• What you are asked to do: Once you find the line with "# Antibody Fv" in the data below, transcribe exactly each line from there to the line with "## Round 3: LC Glu97Val", inclusive, and nothing else. Drop the pictures.

Extracted records:
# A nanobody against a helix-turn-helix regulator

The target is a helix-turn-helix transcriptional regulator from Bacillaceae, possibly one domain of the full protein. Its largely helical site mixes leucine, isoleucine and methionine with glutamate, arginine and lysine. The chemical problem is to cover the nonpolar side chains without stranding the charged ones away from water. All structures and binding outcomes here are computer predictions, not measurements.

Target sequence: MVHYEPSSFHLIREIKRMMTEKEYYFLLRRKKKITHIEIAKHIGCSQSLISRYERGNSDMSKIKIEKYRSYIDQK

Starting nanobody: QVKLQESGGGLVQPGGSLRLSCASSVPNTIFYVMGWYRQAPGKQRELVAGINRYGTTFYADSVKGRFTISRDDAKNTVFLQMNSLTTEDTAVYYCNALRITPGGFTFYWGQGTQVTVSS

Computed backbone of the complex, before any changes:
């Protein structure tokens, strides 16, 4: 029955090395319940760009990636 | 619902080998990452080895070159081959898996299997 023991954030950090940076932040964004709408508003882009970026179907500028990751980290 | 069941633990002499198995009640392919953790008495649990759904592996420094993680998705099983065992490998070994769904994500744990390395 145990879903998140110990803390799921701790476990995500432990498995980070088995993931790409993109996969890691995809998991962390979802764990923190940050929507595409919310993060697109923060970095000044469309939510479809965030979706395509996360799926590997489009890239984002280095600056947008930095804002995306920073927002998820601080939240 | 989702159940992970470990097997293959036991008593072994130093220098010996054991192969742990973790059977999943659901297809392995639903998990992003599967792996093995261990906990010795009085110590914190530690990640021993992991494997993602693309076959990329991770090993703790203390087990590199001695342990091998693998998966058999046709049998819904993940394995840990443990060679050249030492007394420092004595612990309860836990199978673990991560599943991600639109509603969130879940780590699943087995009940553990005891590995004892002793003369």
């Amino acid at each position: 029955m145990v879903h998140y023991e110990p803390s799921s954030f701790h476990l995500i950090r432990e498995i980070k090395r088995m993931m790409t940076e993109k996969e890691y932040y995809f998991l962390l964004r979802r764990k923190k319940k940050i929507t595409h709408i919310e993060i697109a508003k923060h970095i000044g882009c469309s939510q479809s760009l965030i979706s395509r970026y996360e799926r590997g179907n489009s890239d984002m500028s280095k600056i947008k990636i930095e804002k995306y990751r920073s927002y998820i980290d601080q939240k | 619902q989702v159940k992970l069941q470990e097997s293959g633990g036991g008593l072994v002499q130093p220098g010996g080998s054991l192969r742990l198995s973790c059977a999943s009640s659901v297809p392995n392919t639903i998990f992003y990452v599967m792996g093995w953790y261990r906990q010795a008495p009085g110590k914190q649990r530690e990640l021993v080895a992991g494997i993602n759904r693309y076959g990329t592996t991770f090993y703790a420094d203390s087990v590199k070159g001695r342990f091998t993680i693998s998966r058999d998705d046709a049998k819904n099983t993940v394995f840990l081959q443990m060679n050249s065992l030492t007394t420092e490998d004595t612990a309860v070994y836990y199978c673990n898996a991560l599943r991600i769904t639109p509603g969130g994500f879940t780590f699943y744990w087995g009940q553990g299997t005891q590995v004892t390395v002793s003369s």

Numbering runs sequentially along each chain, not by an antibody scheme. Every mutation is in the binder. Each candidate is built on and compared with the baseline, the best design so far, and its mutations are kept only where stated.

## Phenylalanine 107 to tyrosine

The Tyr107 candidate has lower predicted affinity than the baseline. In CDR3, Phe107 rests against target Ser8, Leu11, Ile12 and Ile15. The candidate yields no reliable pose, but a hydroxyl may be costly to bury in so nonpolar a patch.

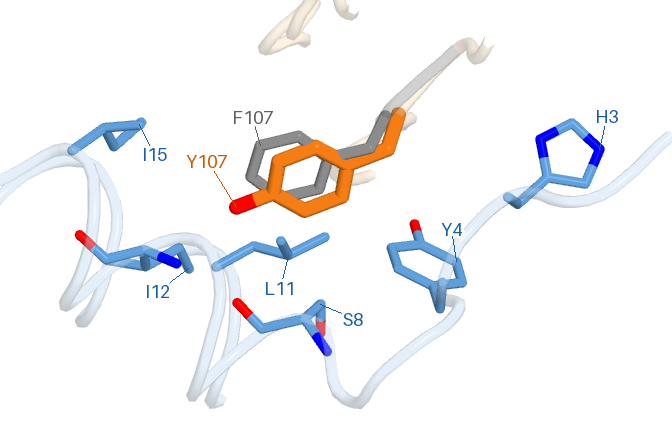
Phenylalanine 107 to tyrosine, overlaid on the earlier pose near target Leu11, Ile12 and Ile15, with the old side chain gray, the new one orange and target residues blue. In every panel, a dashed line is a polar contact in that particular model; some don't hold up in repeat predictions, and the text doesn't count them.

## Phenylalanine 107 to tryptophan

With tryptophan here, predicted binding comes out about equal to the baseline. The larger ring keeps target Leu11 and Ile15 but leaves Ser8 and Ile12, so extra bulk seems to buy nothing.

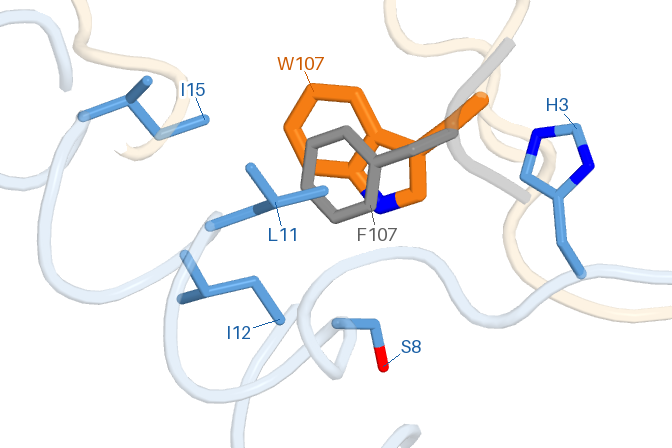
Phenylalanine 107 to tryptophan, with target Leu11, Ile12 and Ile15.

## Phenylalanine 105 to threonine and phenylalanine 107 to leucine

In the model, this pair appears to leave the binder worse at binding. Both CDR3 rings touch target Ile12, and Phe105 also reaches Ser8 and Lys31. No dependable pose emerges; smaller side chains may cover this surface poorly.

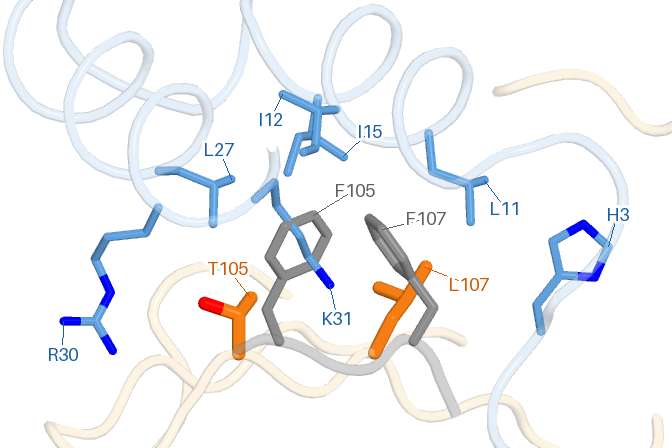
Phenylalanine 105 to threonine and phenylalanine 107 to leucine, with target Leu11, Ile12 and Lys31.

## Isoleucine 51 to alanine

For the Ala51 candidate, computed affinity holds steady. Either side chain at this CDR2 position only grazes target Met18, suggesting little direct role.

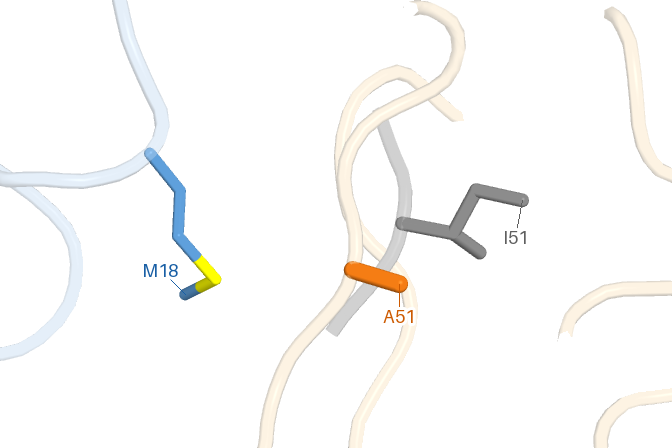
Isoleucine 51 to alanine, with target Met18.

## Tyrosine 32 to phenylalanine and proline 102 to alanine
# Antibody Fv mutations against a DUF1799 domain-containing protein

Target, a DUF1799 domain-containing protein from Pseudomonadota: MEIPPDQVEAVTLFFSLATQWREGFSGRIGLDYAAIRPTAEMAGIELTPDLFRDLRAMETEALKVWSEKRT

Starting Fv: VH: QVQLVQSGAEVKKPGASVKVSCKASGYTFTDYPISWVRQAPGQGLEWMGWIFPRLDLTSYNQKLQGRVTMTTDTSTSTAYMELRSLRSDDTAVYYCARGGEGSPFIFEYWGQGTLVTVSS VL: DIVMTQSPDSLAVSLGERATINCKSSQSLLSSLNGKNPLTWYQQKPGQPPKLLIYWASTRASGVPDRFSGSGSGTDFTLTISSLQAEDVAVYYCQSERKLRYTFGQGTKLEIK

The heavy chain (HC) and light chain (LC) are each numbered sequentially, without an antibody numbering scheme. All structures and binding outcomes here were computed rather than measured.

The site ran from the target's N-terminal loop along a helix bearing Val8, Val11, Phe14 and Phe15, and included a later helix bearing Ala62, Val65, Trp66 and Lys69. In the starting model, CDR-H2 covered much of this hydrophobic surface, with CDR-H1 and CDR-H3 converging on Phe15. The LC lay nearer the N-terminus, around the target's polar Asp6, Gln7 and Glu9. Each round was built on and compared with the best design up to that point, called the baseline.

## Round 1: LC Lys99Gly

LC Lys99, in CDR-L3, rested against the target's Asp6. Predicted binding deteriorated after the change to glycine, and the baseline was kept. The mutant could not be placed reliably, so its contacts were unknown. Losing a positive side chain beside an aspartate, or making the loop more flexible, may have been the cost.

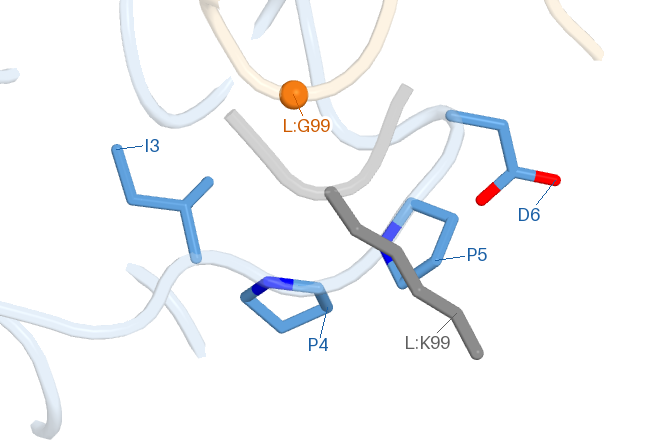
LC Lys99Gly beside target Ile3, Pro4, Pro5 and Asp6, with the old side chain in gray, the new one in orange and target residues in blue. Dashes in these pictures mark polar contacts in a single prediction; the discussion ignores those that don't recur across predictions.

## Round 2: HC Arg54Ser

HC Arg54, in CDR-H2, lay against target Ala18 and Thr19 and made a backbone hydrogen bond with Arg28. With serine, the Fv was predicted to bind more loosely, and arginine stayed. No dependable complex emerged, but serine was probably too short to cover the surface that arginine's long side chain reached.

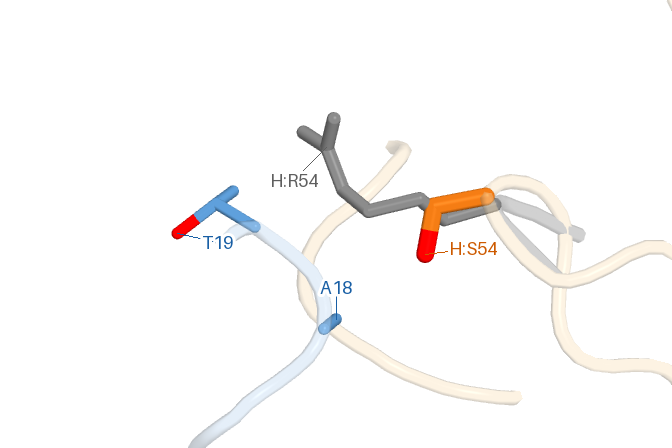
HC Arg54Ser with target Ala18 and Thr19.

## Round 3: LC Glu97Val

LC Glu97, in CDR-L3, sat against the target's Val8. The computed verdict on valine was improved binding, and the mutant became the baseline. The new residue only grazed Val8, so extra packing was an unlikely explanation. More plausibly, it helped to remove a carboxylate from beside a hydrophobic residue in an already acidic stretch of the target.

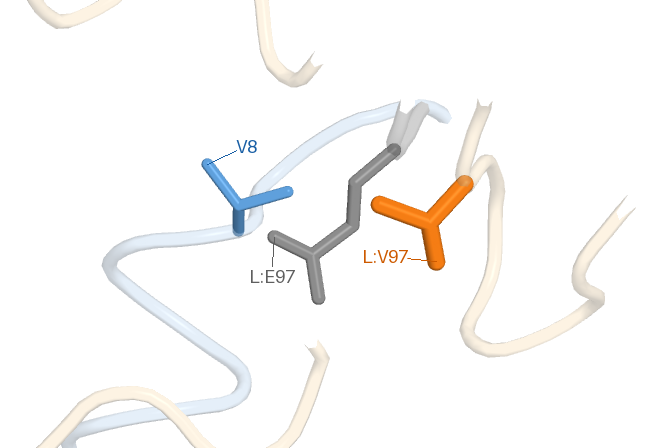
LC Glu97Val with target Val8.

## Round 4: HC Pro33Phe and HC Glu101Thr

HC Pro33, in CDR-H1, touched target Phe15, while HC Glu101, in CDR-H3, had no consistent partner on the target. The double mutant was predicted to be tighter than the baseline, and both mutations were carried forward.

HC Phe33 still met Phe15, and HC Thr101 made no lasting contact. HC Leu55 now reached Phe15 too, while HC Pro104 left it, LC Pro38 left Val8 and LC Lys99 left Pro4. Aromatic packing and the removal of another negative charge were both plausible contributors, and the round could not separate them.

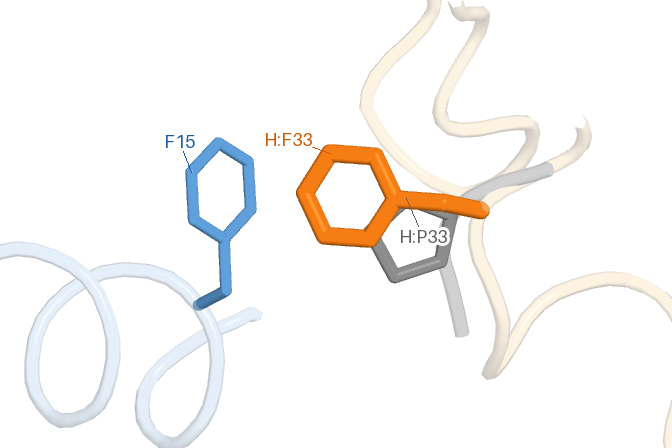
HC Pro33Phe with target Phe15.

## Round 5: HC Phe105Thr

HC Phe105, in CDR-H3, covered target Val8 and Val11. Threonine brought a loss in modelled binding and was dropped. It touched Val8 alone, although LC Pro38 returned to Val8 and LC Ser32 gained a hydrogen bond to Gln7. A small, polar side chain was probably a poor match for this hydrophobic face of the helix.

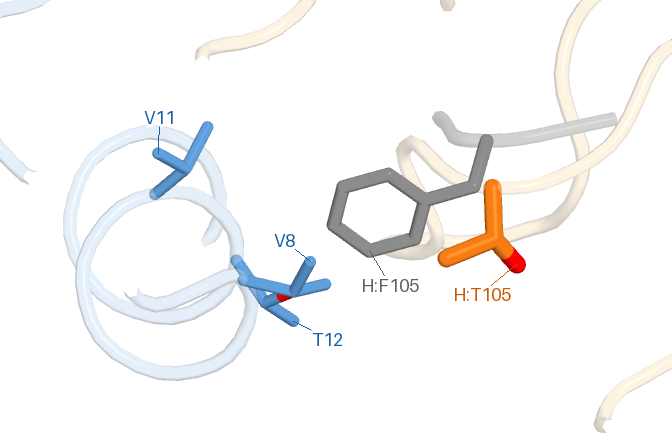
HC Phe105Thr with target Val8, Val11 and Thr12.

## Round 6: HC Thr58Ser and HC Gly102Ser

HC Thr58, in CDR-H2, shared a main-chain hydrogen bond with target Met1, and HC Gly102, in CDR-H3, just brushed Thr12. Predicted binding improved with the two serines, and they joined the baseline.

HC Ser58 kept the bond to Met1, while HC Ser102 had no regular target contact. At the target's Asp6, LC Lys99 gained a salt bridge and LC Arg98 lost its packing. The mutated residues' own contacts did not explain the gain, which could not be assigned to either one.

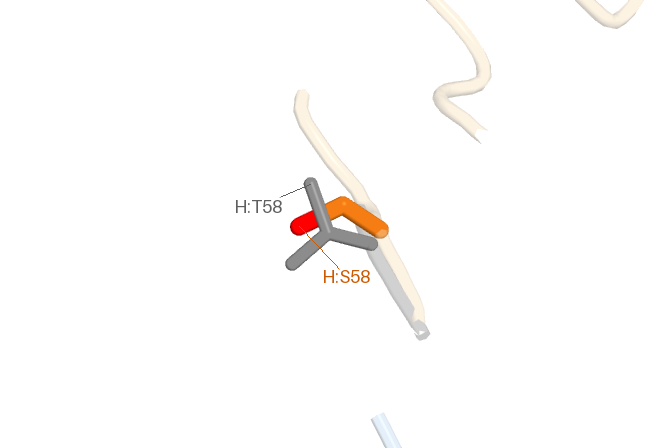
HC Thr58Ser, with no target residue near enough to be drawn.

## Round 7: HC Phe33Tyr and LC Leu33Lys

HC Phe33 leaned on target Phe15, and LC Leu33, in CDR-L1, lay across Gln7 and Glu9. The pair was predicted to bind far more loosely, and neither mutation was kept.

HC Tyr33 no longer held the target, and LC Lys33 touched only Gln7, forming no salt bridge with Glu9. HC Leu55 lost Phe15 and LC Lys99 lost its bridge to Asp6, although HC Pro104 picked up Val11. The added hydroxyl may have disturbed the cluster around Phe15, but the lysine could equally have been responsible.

• Output below:
# Antibody Fv mutations against a DUF1799 domain-containing protein

Target, a DUF1799 domain-containing protein from Pseudomonadota: MEIPPDQVEAVTLFFSLATQWREGFSGRIGLDYAAIRPTAEMAGIELTPDLFRDLRAMETEALKVWSEKRT

Starting Fv: VH: QVQLVQSGAEVKKPGASVKVSCKASGYTFTDYPISWVRQAPGQGLEWMGWIFPRLDLTSYNQKLQGRVTMTTDTSTSTAYMELRSLRSDDTAVYYCARGGEGSPFIFEYWGQGTLVTVSS VL: DIVMTQSPDSLAVSLGERATINCKSSQSLLSSLNGKNPLTWYQQKPGQPPKLLIYWASTRASGVPDRFSGSGSGTDFTLTISSLQAEDVAVYYCQSERKLRYTFGQGTKLEIK

The heavy chain (HC) and light chain (LC) are each numbered sequentially, without an antibody numbering scheme. All structures and binding outcomes here were computed rather than measured.

The site ran from the target's N-terminal loop along a helix bearing Val8, Val11, Phe14 and Phe15, and included a later helix bearing Ala62, Val65, Trp66 and Lys69. In the starting model, CDR-H2 covered much of this hydrophobic surface, with CDR-H1 and CDR-H3 converging on Phe15. The LC lay nearer the N-terminus, around the target's polar Asp6, Gln7 and Glu9. Each round was built on and compared with the best design up to that point, called the baseline.

## Round 1: LC Lys99Gly

LC Lys99, in CDR-L3, rested against the target's Asp6. Predicted binding deteriorated after the change to glycine, and the baseline was kept. The mutant could not be placed reliably, so its contacts were unknown. Losing a positive side chain beside an aspartate, or making the loop more flexible, may have been the cost.

LC Lys99Gly beside target Ile3, Pro4, Pro5 and Asp6, with the old side chain in gray, the new one in orange and target residues in blue. Dashes in these pictures mark polar contacts in a single prediction; the discussion ignores those that don't recur across predictions.

## Round 2: HC Arg54Ser

HC Arg54, in CDR-H2, lay against target Ala18 and Thr19 and made a backbone hydrogen bond with Arg28. With serine, the Fv was predicted to bind more loosely, and arginine stayed. No dependable complex emerged, but serine was probably too short to cover the surface that arginine's long side chain reached.

HC Arg54Ser with target Ala18 and Thr19.

## Round 3: LC Glu97Val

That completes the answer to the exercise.